Results: Treatment with 60 microM GSNO for 4 hours increased cAMP-induced chloride efflux in nasal epithelial cells from 18 out of 21 CF patients, but did not significantly affect Cl- efflux in cells from healthy controls. This Cl- efflux was confirmed by measurements with a fluorescent Cl- indicator in the CFBE and CFSME cell lines. The effect of GSNO on Cl- efflux in CFBE cells could be inhibited both by a specific thiazolidinone CFTR inhibitor (CFTRinh-172) and by 4,4'-diisothiocyanatodihydrostilbene-2,2'-disulfonic acid (H2DIDS). X-ray microanalysis showed that, following 4 hours incubation with 60 microM GSNO, cAMP agonists caused a decrease in the cellular Cl- concentration in CFBE cells, corresponding to Cl- efflux. GSNO exposure resulted in an increase in the protein expression and maturation, as shown by immunoblot analysis. GSNO did not increase the cytosolic Ca2+ concentration in cultured airway epithelial cells.
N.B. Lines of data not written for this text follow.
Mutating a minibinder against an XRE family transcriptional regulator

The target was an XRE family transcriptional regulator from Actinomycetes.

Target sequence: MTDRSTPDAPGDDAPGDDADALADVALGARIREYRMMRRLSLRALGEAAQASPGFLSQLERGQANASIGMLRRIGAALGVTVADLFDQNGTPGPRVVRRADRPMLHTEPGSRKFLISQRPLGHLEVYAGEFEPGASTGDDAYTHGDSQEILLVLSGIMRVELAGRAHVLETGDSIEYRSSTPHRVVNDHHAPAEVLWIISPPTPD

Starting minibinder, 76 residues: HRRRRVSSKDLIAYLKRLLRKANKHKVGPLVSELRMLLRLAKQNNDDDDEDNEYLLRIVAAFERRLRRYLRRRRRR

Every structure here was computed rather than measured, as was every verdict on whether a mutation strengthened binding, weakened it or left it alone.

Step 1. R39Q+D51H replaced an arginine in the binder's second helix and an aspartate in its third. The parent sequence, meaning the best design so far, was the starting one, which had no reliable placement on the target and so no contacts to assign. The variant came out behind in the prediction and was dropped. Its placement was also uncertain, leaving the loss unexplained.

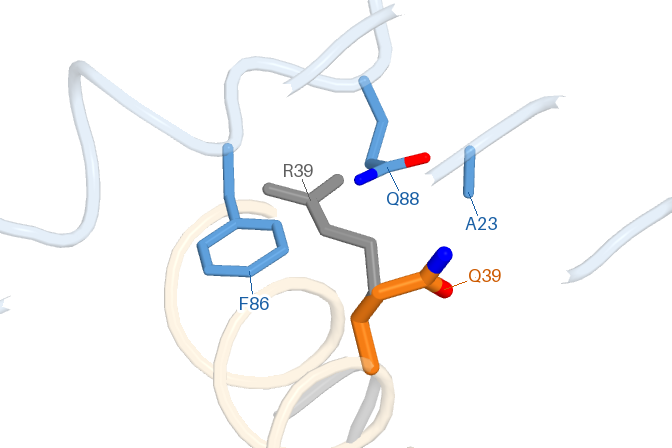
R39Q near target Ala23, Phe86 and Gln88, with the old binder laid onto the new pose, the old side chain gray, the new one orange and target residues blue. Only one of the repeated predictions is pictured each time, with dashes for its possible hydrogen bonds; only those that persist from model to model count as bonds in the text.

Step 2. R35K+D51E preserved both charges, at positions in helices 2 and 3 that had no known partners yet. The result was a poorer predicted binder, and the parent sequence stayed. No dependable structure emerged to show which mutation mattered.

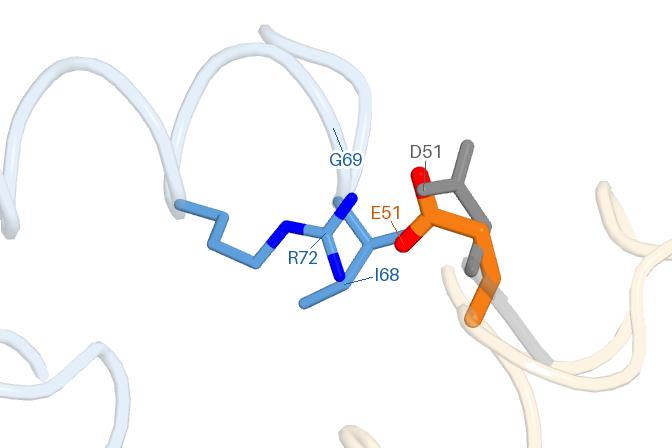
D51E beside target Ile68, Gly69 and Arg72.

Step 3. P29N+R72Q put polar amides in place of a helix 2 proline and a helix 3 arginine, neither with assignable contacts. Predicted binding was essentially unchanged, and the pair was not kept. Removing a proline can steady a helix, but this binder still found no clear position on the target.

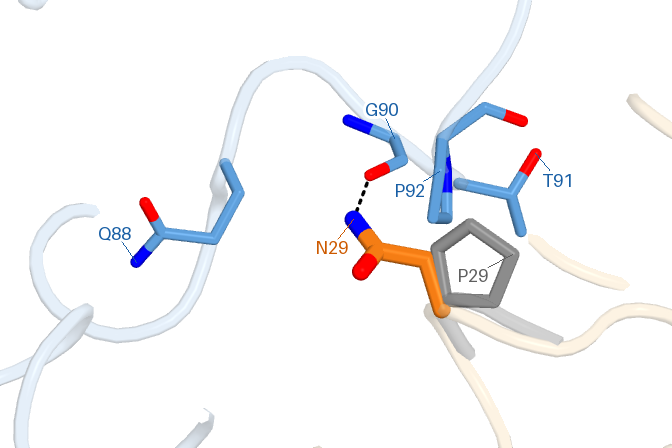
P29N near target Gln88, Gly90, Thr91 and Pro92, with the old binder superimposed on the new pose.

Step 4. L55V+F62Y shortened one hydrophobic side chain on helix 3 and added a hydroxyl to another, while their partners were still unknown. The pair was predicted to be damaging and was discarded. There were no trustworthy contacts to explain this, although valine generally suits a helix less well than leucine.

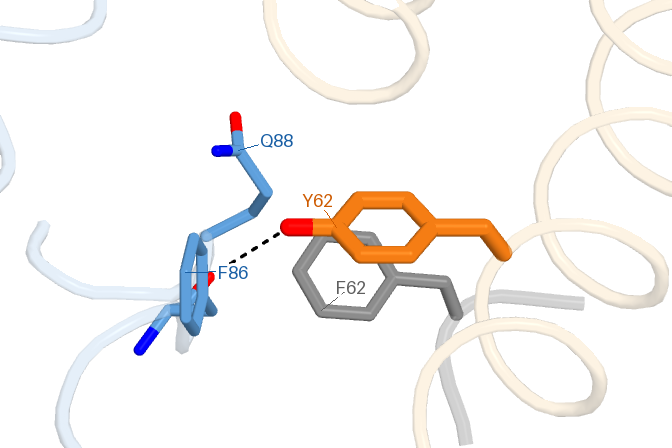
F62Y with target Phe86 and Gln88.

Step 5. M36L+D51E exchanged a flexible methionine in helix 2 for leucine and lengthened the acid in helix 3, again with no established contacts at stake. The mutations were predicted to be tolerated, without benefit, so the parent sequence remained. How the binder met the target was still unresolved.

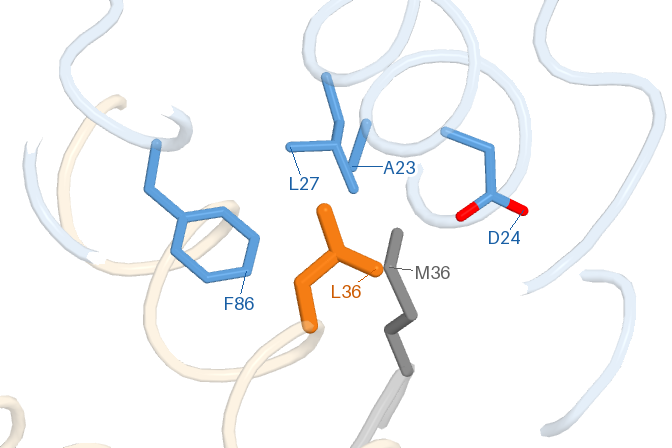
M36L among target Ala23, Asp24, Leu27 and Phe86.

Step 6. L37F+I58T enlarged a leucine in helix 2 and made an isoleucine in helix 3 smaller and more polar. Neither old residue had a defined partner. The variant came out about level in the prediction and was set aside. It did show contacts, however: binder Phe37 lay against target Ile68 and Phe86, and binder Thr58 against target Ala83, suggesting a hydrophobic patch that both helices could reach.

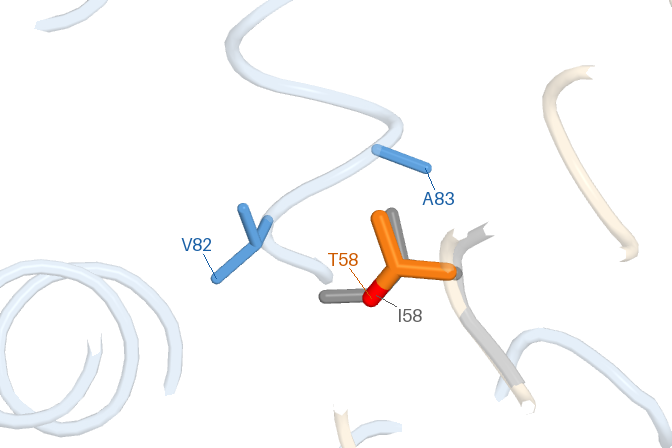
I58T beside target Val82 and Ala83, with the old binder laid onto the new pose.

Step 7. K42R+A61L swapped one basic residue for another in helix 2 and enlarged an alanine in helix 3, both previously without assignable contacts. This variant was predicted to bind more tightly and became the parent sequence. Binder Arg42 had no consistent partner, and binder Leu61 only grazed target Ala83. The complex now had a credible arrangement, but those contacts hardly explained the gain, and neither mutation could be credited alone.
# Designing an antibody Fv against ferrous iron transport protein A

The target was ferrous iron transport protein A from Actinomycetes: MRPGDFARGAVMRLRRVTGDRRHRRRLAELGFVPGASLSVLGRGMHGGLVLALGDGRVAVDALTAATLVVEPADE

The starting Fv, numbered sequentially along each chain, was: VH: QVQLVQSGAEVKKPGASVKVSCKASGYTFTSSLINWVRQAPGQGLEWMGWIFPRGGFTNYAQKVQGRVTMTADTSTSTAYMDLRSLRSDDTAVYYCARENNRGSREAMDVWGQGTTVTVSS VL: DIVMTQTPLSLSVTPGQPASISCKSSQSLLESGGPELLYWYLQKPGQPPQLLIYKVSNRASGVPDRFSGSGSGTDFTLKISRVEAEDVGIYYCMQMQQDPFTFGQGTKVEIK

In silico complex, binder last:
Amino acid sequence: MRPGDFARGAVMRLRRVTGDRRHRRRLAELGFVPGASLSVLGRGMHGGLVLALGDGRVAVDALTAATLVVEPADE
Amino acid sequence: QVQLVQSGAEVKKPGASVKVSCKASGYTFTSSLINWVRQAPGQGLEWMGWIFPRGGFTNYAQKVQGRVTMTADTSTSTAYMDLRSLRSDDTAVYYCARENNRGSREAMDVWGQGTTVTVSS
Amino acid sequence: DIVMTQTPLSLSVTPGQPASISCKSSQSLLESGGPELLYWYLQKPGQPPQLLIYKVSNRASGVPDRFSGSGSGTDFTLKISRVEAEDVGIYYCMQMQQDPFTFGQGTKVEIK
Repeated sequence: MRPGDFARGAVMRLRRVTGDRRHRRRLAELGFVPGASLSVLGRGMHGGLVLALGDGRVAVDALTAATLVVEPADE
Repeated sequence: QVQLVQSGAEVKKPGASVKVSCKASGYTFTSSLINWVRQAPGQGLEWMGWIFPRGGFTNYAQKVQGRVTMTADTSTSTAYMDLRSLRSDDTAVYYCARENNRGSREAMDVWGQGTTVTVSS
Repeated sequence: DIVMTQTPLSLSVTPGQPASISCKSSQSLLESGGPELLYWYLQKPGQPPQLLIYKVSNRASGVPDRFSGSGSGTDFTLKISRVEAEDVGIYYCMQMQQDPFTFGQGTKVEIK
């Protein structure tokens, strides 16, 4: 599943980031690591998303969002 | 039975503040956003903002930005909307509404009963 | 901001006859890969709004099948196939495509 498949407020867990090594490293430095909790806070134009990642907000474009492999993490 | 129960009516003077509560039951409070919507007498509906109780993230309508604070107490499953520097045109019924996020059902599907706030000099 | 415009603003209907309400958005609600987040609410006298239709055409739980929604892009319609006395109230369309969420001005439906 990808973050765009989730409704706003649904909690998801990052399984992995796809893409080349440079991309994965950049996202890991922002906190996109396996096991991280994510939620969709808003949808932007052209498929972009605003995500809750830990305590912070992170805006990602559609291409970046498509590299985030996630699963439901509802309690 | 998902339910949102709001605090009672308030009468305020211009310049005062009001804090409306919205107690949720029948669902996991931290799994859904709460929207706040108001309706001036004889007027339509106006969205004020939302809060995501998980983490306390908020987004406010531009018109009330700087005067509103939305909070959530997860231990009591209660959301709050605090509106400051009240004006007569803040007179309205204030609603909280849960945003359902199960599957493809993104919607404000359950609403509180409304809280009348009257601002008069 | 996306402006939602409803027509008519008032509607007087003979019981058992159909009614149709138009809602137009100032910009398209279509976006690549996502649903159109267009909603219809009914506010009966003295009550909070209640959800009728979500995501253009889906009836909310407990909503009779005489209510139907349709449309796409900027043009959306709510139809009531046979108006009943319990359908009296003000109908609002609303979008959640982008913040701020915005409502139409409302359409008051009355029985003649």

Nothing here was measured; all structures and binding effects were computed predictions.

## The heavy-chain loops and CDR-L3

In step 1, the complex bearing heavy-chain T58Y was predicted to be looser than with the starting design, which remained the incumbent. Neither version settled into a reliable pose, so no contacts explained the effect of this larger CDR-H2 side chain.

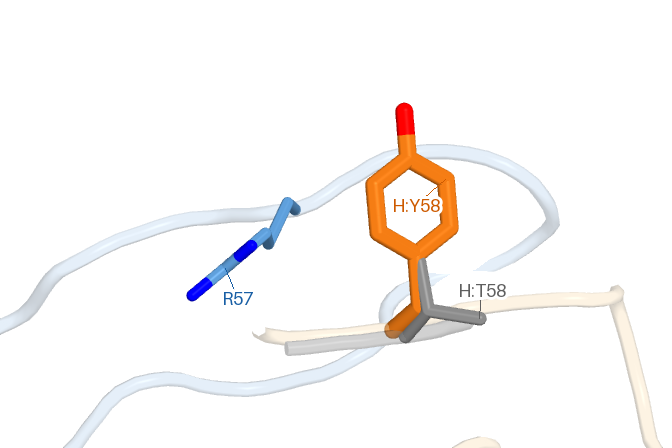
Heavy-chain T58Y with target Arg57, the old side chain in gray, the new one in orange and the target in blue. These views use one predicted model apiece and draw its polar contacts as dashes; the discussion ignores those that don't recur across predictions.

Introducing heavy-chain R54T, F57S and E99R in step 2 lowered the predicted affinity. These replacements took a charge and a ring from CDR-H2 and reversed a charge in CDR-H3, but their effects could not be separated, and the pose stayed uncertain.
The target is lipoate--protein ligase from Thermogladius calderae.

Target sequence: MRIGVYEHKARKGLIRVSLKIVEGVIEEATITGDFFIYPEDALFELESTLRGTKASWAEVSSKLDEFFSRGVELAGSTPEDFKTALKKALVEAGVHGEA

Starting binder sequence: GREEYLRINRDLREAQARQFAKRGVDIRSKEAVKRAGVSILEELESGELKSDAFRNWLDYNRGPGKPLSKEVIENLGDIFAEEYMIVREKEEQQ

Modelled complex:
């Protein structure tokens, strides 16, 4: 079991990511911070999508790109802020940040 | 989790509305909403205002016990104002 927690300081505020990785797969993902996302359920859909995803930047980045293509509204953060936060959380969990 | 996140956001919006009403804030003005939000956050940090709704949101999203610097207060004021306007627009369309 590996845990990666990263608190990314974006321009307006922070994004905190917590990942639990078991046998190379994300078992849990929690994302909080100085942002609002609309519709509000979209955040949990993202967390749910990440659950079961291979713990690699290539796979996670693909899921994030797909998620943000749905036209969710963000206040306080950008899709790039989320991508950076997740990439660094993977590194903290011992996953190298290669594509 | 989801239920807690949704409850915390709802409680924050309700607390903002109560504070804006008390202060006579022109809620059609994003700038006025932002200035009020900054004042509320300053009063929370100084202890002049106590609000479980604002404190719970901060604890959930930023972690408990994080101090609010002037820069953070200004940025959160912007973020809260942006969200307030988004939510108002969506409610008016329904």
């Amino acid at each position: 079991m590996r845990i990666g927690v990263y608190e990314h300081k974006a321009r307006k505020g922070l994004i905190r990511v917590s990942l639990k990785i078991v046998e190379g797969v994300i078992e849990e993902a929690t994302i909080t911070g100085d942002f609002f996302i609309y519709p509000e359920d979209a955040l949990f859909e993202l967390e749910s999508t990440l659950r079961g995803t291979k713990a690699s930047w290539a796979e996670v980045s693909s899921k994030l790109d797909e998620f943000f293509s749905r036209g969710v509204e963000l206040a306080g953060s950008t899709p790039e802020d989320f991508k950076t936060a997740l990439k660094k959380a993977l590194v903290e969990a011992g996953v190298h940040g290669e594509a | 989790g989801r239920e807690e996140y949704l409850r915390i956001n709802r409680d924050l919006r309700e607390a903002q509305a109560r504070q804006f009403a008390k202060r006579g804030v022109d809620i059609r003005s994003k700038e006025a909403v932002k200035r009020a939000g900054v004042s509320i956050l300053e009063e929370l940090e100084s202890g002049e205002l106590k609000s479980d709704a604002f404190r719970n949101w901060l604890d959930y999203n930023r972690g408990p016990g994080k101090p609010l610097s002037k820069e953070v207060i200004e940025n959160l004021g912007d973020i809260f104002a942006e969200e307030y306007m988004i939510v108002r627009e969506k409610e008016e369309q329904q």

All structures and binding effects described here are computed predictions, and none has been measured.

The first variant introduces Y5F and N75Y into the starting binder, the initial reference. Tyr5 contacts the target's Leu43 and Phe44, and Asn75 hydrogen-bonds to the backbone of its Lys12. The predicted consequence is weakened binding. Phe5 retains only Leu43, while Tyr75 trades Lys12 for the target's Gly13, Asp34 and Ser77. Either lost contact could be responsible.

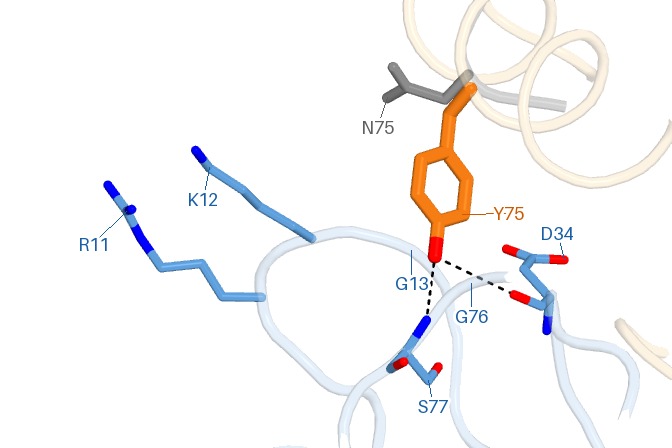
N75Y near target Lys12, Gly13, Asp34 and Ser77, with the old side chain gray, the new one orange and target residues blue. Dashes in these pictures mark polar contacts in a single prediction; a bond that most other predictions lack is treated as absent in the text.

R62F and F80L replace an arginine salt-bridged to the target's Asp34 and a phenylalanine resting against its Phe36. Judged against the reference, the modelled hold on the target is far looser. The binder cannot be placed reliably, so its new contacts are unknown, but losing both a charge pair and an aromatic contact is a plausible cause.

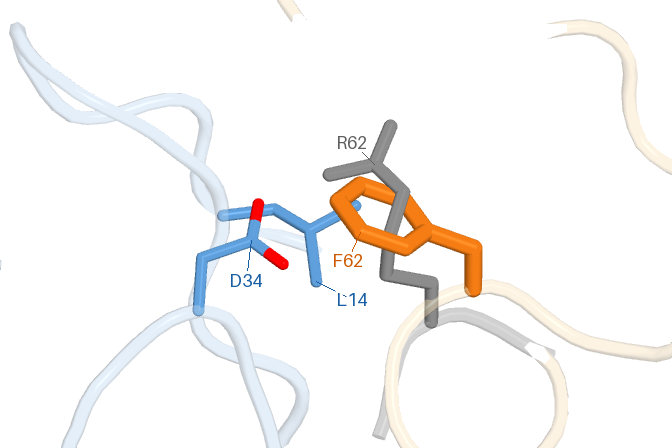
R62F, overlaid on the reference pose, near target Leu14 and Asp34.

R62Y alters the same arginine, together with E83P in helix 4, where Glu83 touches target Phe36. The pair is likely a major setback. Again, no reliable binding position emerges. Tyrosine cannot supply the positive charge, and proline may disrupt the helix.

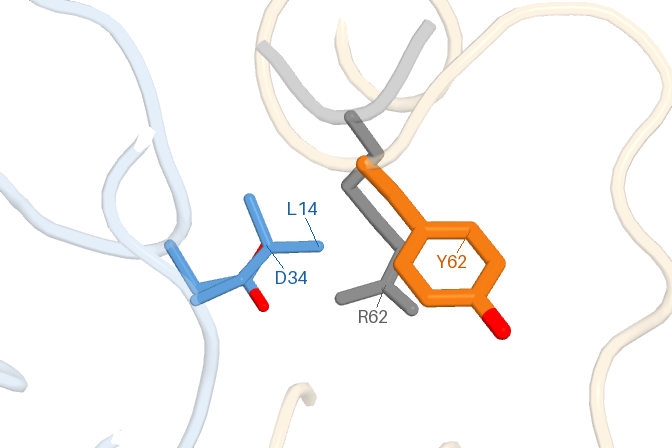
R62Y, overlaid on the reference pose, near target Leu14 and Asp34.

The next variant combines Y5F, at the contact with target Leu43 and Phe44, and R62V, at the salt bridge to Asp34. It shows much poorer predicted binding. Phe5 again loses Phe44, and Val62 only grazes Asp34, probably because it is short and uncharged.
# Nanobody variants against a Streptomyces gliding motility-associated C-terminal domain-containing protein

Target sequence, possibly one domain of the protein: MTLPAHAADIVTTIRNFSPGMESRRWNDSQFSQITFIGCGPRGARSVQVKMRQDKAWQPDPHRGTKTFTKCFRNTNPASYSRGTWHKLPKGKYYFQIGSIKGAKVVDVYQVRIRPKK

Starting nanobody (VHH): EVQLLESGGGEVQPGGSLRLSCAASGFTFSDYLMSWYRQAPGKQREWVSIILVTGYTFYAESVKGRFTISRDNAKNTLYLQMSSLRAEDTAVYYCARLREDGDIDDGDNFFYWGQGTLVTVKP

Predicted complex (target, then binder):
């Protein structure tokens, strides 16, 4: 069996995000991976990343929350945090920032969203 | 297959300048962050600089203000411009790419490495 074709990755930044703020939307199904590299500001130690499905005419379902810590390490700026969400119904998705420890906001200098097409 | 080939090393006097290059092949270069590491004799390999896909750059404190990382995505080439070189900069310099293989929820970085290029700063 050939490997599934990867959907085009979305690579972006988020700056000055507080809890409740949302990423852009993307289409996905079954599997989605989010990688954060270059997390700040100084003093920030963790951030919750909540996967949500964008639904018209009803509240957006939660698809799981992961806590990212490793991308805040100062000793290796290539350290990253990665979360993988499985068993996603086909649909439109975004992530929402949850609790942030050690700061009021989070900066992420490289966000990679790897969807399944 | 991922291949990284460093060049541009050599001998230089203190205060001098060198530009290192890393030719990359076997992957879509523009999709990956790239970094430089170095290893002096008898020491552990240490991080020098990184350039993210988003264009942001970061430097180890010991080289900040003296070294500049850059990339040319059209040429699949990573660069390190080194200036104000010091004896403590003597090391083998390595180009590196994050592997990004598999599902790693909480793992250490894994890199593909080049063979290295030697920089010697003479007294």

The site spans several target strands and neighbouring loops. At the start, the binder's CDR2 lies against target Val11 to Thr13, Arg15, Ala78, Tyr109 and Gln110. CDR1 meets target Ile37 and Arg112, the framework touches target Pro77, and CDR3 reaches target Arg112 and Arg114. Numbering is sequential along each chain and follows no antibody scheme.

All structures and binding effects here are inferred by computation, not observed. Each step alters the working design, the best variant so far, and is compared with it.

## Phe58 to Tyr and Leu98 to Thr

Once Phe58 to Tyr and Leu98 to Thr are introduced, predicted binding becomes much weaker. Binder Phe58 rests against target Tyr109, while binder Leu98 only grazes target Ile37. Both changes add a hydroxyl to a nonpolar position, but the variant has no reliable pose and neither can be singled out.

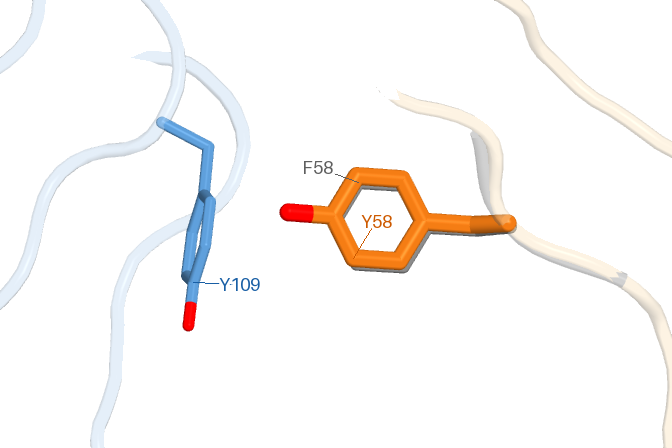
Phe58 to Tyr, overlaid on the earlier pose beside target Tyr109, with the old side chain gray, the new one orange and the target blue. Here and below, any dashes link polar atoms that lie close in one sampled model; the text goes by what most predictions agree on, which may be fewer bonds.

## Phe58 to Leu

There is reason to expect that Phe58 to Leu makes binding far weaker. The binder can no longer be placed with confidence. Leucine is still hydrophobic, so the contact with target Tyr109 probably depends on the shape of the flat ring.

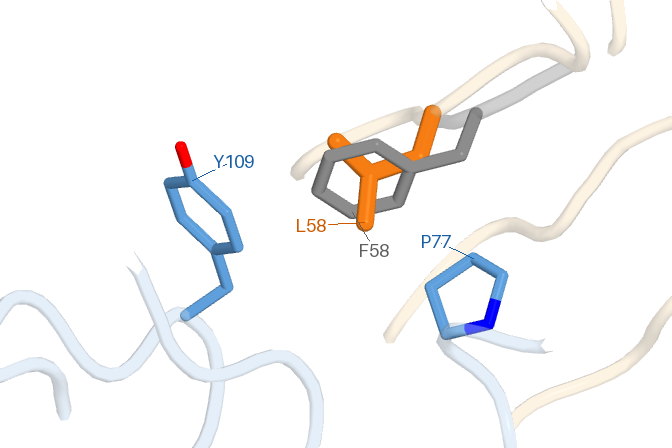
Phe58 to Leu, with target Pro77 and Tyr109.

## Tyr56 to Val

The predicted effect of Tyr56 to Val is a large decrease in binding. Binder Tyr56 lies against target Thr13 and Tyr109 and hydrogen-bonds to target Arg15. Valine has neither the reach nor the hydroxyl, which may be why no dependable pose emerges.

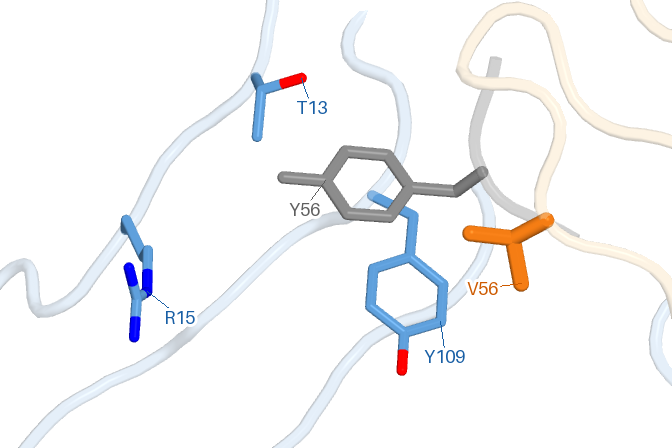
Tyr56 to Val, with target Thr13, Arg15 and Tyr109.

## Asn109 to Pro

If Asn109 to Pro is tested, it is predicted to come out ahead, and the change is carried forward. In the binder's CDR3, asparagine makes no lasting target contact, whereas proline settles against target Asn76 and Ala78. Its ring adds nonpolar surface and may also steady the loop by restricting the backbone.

Conclusion: Previous studies have suggested that treatment with GSNO promotes maturation of delF508-CFTR, consistent with our results in this study. Here we show that GSNO increases chloride efflux, both in the two CF cell lines and in primary nasal epithelial cells from delF508-CF patients. This effect is at least in part mediated by CFTR. GSNO may be a candidate for pharmacological treatment of the defective chloride transport in CF epithelial cells.

Figure 1

The effect of GSNO treatment (60 μM for 4 hours) on the Cl- relative efflux rate measured in nasal epithelial cells with the MQAE fluorescence method. Individual data from (a) CF patients and (b) healthy subjects; horizontal line indicates the mean. (c) Data are expressed as mean ± SEM and the number of subjects in each group is shown in the parentheses beside the legend. Significant difference from the control (paired Student's t-test) is indicated by asterisks (** p < 0.01).

Figure 2

Immunoblot analysis on homozygous ΔF508 CFBE cultured cells treated with various concentrations of GSNO. Western blot analysis of CFTR was performed on whole cell extracts from CFBE cells using the monoclonal antibody 596, in the absence or presence of GSNO at different concentrations for 4 hours. Lane 1-control; lane 2- 0.5 μM; lane 3- 5 μM; and lane 4- 10 μM of GSNO. 50 μg of protein was loaded to each line.

Figure 3

The effect of GSNO and GEA in CFBE (A) and CFSME (B) cells on the Cl^-efflux rate. Cells were treated with 60 μM GSNO for 4 hours or 25 μM GEA for the indicated time, then the Cl^- efflux rate was measured with the fluorescent indicator MQAE. "J basal": the basal efflux rate (recorded during exposure to Cl^--free SR without agonists). "J cAMP": the cAMP-stimulated efflux rate (recorded during exposure to Cl^--free SR containing 20 μM forskolin and 100 μM IBMX). For some experiments, during the basal efflux 400 μM DIDS was used to block Cl^- channels (different from CFTR), while the CFTR specific inhibitor CFTR_inh-172 (40 μM) was used during the cAMP-stimulated efflux. Data are expressed as mean ± SEM and the number of experiments in each group is shown in each column. Significant difference from the control (ANOVA) is indicated by asterisks (* p < 0.05, ** p < 0.01).

Figure 4

The effect of GSNO on intracellular ion composition in CFSME cells assessed by X-ray microanalysis method. "Control": Cells kept 2 min in Cl^--free SR. "GSNO": cells treated with 60 μM GSNO for 4 hours, then exposed for 3 min to Cl^--free SR. fors+IBMX = 3 min exposure to Cl^--free SR containing 20 μM forskolin and 100 μM IBMX. Data are expressed as mean ± SEM. Significant difference from the control (ANOVA) is indicated by asterisks (* p < 0.05, ** p < 0.01).

Figure 5

Plot of the intracellular calcium concentration in the CFBE cells. In the control experiment (continuous line) the cells were exposed only to ATP (the duration is indicated by the horizontal line). In another experiment (dotted line) the cells were exposed first to GSNO, then, after a 5 minutes washing step, to ATP. The two results were overlapped. Plots represent the averaged results of 3–6 experiments.